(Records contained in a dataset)
[Start of section]
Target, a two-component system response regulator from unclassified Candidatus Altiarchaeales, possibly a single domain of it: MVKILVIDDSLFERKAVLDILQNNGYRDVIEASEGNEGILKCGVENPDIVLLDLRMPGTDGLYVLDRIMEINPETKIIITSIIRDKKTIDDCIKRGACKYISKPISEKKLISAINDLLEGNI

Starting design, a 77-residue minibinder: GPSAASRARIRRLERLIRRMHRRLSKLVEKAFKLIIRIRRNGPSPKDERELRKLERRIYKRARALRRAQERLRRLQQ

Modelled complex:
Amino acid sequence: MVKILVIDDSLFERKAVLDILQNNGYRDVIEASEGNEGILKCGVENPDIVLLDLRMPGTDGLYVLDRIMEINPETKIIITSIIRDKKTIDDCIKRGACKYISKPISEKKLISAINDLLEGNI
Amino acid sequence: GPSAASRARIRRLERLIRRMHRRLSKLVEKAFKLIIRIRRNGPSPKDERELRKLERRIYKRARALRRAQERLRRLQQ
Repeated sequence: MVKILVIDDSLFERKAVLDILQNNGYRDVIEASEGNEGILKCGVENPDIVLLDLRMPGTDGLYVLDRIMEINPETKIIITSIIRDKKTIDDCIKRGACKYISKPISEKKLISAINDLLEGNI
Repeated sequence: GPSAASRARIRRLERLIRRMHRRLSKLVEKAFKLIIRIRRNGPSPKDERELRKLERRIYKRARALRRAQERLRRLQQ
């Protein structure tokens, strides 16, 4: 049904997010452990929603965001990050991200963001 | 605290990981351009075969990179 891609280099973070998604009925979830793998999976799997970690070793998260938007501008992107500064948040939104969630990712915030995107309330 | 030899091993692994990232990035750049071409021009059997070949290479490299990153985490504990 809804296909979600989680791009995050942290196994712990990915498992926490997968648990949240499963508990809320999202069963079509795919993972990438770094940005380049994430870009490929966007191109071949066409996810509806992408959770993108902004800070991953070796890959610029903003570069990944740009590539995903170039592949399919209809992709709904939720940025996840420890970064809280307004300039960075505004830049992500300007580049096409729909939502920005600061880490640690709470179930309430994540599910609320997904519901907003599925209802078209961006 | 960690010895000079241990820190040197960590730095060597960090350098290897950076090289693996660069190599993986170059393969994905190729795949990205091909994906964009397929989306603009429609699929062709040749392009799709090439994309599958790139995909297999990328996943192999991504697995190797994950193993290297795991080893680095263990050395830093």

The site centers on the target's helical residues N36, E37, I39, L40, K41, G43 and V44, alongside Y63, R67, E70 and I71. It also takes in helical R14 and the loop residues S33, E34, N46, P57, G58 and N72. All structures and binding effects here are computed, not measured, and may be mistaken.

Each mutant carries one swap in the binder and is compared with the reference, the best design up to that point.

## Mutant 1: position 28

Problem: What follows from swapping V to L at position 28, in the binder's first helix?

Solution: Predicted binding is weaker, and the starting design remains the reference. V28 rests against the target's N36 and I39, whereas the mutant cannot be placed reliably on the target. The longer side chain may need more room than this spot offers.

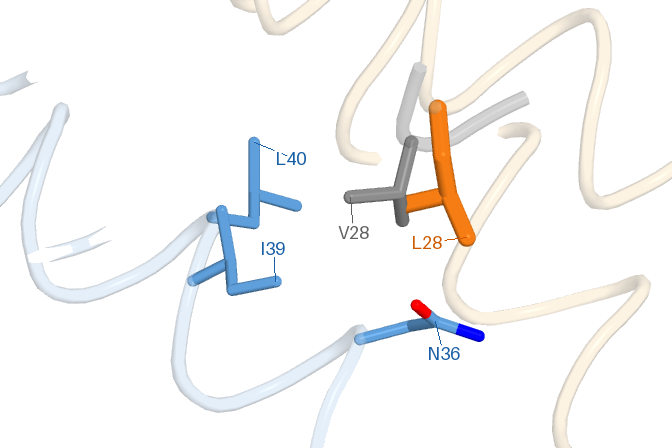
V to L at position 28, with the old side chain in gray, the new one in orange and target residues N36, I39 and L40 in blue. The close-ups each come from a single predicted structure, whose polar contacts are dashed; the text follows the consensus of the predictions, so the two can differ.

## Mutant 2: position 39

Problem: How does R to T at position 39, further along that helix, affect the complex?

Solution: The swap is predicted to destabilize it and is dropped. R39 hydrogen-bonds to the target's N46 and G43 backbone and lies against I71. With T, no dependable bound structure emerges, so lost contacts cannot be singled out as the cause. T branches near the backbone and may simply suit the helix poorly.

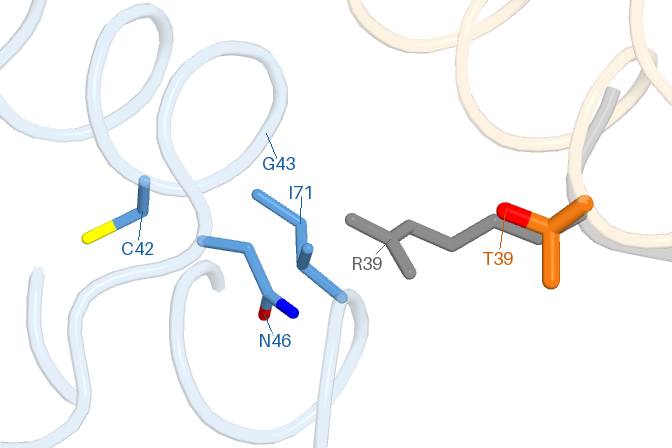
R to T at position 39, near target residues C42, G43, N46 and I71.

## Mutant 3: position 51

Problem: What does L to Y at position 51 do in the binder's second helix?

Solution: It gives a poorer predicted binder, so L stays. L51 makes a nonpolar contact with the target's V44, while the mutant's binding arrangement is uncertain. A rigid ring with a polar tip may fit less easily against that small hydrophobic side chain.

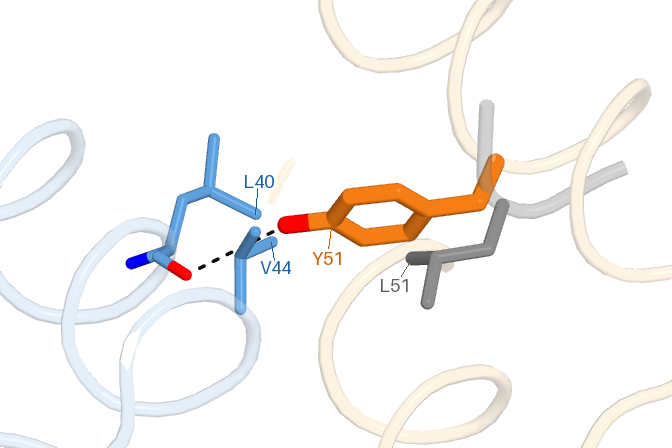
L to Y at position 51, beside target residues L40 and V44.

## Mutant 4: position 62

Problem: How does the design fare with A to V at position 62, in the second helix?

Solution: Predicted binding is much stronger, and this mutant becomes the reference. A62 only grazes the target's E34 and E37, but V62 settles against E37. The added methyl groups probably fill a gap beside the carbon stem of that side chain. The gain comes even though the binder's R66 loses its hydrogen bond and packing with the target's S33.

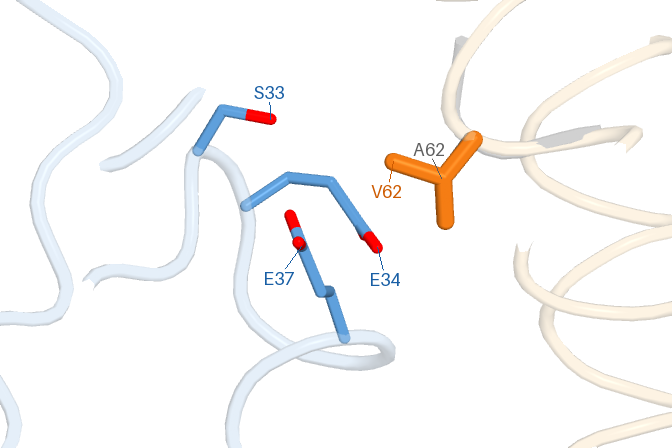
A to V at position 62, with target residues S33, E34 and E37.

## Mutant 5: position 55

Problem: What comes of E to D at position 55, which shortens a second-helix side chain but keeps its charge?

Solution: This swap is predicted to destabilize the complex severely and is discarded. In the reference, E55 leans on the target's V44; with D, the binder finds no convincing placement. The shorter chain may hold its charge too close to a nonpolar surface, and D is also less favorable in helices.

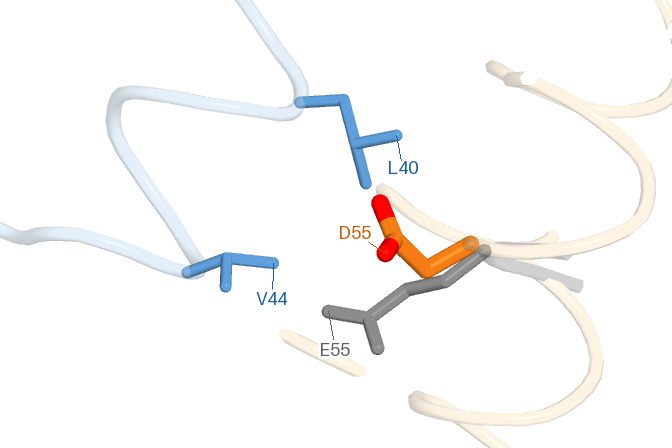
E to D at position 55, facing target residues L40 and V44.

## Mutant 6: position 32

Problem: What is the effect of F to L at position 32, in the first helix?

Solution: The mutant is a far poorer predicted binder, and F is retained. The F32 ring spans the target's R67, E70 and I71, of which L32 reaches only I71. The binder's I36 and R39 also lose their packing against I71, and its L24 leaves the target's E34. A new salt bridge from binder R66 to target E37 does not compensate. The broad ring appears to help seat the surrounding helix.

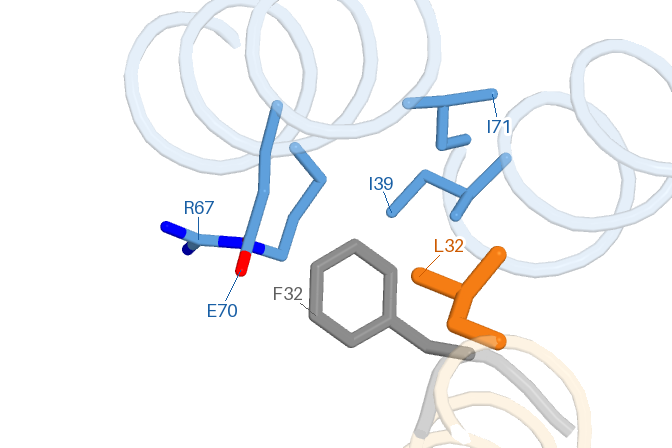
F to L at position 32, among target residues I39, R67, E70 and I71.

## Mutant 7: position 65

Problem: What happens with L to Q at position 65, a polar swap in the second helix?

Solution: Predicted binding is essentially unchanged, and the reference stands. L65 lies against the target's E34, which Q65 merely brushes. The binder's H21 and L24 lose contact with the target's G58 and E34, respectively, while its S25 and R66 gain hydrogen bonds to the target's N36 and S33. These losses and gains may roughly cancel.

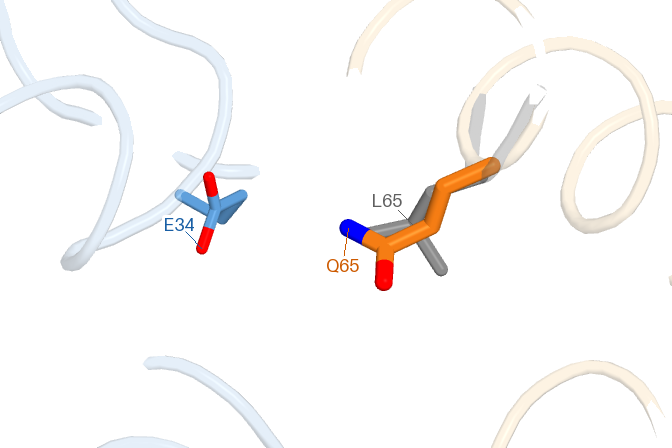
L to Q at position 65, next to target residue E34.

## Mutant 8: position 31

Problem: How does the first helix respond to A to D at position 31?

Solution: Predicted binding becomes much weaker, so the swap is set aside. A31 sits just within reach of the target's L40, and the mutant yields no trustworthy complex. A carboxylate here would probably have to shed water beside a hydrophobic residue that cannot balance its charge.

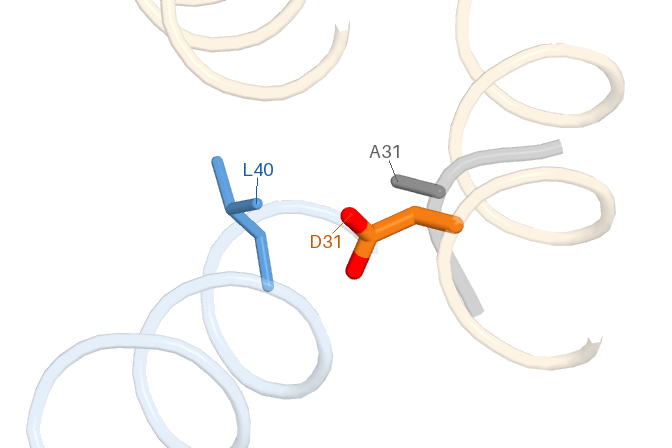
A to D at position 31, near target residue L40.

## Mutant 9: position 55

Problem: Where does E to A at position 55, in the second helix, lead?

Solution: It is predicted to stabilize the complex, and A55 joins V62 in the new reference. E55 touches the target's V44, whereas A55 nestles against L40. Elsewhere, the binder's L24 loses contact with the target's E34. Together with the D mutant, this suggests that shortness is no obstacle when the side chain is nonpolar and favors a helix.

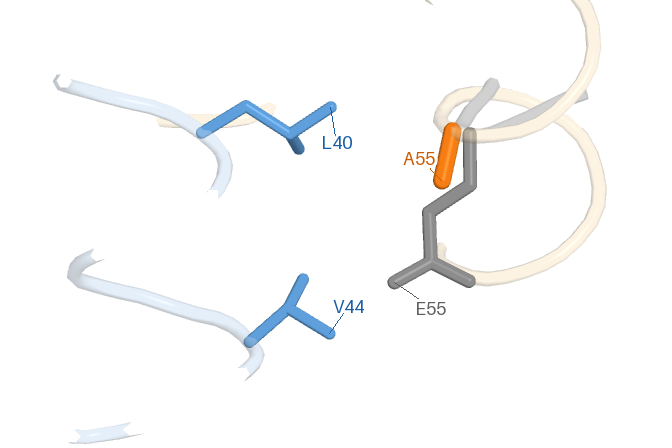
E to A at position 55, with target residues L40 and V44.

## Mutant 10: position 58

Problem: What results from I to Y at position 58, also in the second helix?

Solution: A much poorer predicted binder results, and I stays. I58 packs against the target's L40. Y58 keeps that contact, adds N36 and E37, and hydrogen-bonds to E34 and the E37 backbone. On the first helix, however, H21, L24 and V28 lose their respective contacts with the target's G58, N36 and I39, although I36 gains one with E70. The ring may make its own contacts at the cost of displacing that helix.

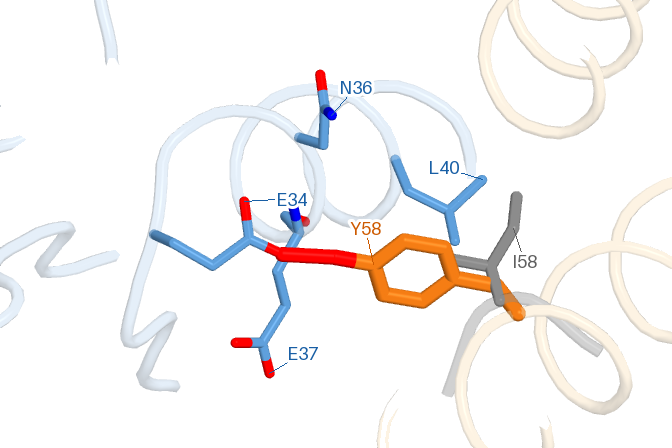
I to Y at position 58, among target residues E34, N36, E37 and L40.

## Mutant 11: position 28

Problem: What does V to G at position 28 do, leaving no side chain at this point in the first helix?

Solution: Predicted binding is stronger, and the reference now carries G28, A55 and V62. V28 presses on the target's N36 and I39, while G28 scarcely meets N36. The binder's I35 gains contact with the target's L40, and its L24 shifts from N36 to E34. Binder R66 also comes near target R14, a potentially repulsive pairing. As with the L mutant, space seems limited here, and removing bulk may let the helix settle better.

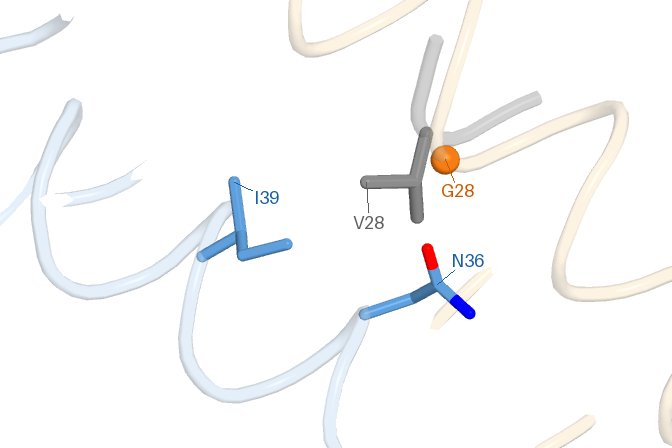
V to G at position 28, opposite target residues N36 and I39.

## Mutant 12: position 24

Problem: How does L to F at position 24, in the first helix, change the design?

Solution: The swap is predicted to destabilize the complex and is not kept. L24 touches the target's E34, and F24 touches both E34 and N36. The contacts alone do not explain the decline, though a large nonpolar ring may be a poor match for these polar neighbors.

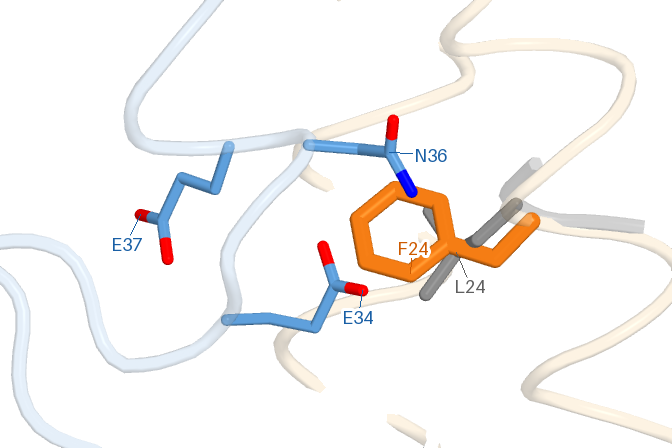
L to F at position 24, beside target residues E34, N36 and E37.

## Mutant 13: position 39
[End of section]
> _Assigned task_:
Write out the lines above from the one with "## Mutant 8: position 31" through the one with "Problem: What does V", ends included, exactly; no picture goes in.

> _The answer_:
## Mutant 8: position 31

Problem: How does the first helix respond to A to D at position 31?

Solution: Predicted binding becomes much weaker, so the swap is set aside. A31 sits just within reach of the target's L40, and the mutant yields no trustworthy complex. A carboxylate here would probably have to shed water beside a hydrophobic residue that cannot balance its charge.

A to D at position 31, near target residue L40.

## Mutant 9: position 55

Problem: Where does E to A at position 55, in the second helix, lead?

Solution: It is predicted to stabilize the complex, and A55 joins V62 in the new reference. E55 touches the target's V44, whereas A55 nestles against L40. Elsewhere, the binder's L24 loses contact with the target's E34. Together with the D mutant, this suggests that shortness is no obstacle when the side chain is nonpolar and favors a helix.

E to A at position 55, with target residues L40 and V44.

## Mutant 10: position 58

Problem: What results from I to Y at position 58, also in the second helix?

Solution: A much poorer predicted binder results, and I stays. I58 packs against the target's L40. Y58 keeps that contact, adds N36 and E37, and hydrogen-bonds to E34 and the E37 backbone. On the first helix, however, H21, L24 and V28 lose their respective contacts with the target's G58, N36 and I39, although I36 gains one with E70. The ring may make its own contacts at the cost of displacing that helix.

I to Y at position 58, among target residues E34, N36, E37 and L40.

## Mutant 11: position 28

Problem: What does V to G at position 28 do, leaving no side chain at this point in the first helix?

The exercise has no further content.